== What is expected ==
List each line of the data that holds the string "site", please.

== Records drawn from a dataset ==
========================================================================
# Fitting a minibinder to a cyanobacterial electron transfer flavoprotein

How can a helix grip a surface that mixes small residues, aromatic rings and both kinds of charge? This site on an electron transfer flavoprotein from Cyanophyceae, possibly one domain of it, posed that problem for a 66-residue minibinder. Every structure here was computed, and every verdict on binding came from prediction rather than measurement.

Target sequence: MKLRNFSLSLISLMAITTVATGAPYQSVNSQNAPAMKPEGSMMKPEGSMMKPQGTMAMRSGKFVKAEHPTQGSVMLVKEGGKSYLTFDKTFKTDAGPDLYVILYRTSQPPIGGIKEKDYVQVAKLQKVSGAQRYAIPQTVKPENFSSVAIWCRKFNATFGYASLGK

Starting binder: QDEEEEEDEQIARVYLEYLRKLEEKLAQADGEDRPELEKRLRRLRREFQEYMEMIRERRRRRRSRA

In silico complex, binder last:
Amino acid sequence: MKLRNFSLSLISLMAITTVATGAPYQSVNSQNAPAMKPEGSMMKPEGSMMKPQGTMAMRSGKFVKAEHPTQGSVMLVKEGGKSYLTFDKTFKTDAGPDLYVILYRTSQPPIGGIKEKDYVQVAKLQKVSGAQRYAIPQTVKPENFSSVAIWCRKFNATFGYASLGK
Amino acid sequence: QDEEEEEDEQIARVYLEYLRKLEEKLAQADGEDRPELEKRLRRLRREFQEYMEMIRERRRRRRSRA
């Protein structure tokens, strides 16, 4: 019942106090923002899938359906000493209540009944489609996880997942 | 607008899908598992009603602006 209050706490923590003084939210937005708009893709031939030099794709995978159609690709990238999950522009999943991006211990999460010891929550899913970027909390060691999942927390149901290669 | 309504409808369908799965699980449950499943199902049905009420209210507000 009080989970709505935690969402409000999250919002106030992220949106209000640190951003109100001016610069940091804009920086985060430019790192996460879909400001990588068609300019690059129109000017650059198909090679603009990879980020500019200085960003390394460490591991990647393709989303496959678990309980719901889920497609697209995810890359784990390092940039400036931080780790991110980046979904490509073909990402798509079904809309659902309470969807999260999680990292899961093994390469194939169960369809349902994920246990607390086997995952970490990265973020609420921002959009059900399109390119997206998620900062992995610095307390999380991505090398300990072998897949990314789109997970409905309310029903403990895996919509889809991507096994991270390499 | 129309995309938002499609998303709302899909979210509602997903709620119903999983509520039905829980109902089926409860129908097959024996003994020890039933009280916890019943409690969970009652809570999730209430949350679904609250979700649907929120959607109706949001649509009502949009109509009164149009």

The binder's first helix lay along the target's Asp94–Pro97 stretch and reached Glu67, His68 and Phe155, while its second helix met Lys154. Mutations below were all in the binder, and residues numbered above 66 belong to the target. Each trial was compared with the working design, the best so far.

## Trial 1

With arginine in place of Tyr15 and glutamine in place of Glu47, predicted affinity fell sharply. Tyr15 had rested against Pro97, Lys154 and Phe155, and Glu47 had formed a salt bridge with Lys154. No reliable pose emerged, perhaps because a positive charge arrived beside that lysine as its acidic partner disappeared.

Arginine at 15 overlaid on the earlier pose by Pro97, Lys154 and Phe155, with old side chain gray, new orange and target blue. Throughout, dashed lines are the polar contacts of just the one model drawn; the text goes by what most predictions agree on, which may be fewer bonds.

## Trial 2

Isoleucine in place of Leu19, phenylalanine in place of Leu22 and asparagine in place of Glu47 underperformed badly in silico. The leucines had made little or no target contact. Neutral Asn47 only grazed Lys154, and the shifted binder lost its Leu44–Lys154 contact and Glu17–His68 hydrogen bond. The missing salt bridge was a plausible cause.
========================================================================
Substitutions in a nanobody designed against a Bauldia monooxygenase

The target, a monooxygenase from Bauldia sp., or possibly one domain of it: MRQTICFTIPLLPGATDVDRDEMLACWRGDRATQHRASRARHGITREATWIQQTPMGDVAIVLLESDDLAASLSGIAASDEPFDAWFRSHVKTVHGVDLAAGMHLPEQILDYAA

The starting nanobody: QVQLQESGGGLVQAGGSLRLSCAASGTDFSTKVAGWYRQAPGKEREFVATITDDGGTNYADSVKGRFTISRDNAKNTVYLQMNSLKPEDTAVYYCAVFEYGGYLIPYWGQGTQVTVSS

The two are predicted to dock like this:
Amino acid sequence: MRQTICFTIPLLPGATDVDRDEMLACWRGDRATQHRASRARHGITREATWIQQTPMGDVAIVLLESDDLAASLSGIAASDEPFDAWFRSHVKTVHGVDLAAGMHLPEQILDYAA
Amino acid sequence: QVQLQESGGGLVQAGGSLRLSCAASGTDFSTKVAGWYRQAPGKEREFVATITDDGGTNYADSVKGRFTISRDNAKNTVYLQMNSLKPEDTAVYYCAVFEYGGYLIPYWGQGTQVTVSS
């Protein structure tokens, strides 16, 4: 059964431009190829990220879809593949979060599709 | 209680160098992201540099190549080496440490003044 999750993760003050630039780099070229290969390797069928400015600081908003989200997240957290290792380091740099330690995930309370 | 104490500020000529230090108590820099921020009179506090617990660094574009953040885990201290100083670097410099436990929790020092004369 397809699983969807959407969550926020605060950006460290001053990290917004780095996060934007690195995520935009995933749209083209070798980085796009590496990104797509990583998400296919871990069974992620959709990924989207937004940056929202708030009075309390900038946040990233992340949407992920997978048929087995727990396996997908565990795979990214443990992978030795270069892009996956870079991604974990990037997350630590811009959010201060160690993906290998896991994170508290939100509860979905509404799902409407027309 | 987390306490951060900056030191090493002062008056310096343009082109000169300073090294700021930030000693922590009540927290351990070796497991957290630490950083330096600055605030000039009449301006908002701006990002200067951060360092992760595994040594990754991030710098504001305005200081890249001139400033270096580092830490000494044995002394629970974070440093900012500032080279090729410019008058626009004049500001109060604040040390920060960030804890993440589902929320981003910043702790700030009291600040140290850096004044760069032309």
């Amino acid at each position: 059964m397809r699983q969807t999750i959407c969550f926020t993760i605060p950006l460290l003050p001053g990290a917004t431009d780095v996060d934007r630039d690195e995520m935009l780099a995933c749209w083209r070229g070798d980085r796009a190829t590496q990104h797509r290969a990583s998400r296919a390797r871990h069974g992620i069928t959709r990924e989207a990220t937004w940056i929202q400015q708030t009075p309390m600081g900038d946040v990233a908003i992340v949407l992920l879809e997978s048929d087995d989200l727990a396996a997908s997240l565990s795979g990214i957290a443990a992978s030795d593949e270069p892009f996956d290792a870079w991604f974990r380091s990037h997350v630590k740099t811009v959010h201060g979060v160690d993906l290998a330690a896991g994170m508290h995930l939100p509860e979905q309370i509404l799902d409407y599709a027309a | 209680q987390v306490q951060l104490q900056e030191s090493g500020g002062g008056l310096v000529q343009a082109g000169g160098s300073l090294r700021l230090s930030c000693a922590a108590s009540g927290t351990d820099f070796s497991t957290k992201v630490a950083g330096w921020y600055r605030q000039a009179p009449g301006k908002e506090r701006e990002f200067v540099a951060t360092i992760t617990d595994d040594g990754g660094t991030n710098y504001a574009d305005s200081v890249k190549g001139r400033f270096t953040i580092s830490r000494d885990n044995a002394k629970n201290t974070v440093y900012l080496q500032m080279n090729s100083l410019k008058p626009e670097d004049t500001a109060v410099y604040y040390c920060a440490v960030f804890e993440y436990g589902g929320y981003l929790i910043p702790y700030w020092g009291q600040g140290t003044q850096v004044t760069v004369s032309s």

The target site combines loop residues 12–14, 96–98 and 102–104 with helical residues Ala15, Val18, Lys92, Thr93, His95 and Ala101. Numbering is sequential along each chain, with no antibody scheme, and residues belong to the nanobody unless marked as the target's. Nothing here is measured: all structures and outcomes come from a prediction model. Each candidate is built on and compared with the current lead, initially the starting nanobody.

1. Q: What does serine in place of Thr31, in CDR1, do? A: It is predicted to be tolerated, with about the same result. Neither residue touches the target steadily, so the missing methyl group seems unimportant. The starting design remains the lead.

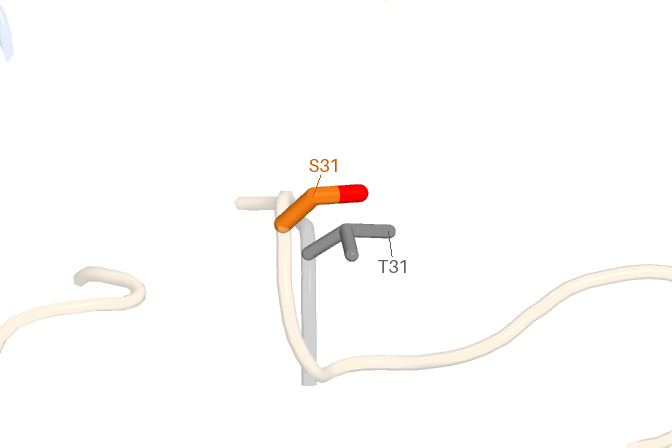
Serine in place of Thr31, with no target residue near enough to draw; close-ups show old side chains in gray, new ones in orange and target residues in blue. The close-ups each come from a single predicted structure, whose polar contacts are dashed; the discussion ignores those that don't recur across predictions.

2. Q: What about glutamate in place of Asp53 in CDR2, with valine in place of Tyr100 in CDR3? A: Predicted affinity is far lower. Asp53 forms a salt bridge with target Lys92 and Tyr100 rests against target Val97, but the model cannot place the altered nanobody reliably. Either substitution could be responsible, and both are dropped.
========================================================================
== Answer box ==
How can a helix grip a surface that mixes small residues, aromatic rings and both kinds of charge? This site on an electron transfer flavoprotein from Cyanophyceae, possibly one domain of it, posed that problem for a 66-residue minibinder. Every structure here was computed, and every verdict on binding came from prediction rather than measurement.
The target site combines loop residues 12–14, 96–98 and 102–104 with helical residues Ala15, Val18, Lys92, Thr93, His95 and Ala101. Numbering is sequential along each chain, with no antibody scheme, and residues belong to the nanobody unless marked as the target's. Nothing here is measured: all structures and outcomes come from a prediction model. Each candidate is built on and compared with the current lead, initially the starting nanobody.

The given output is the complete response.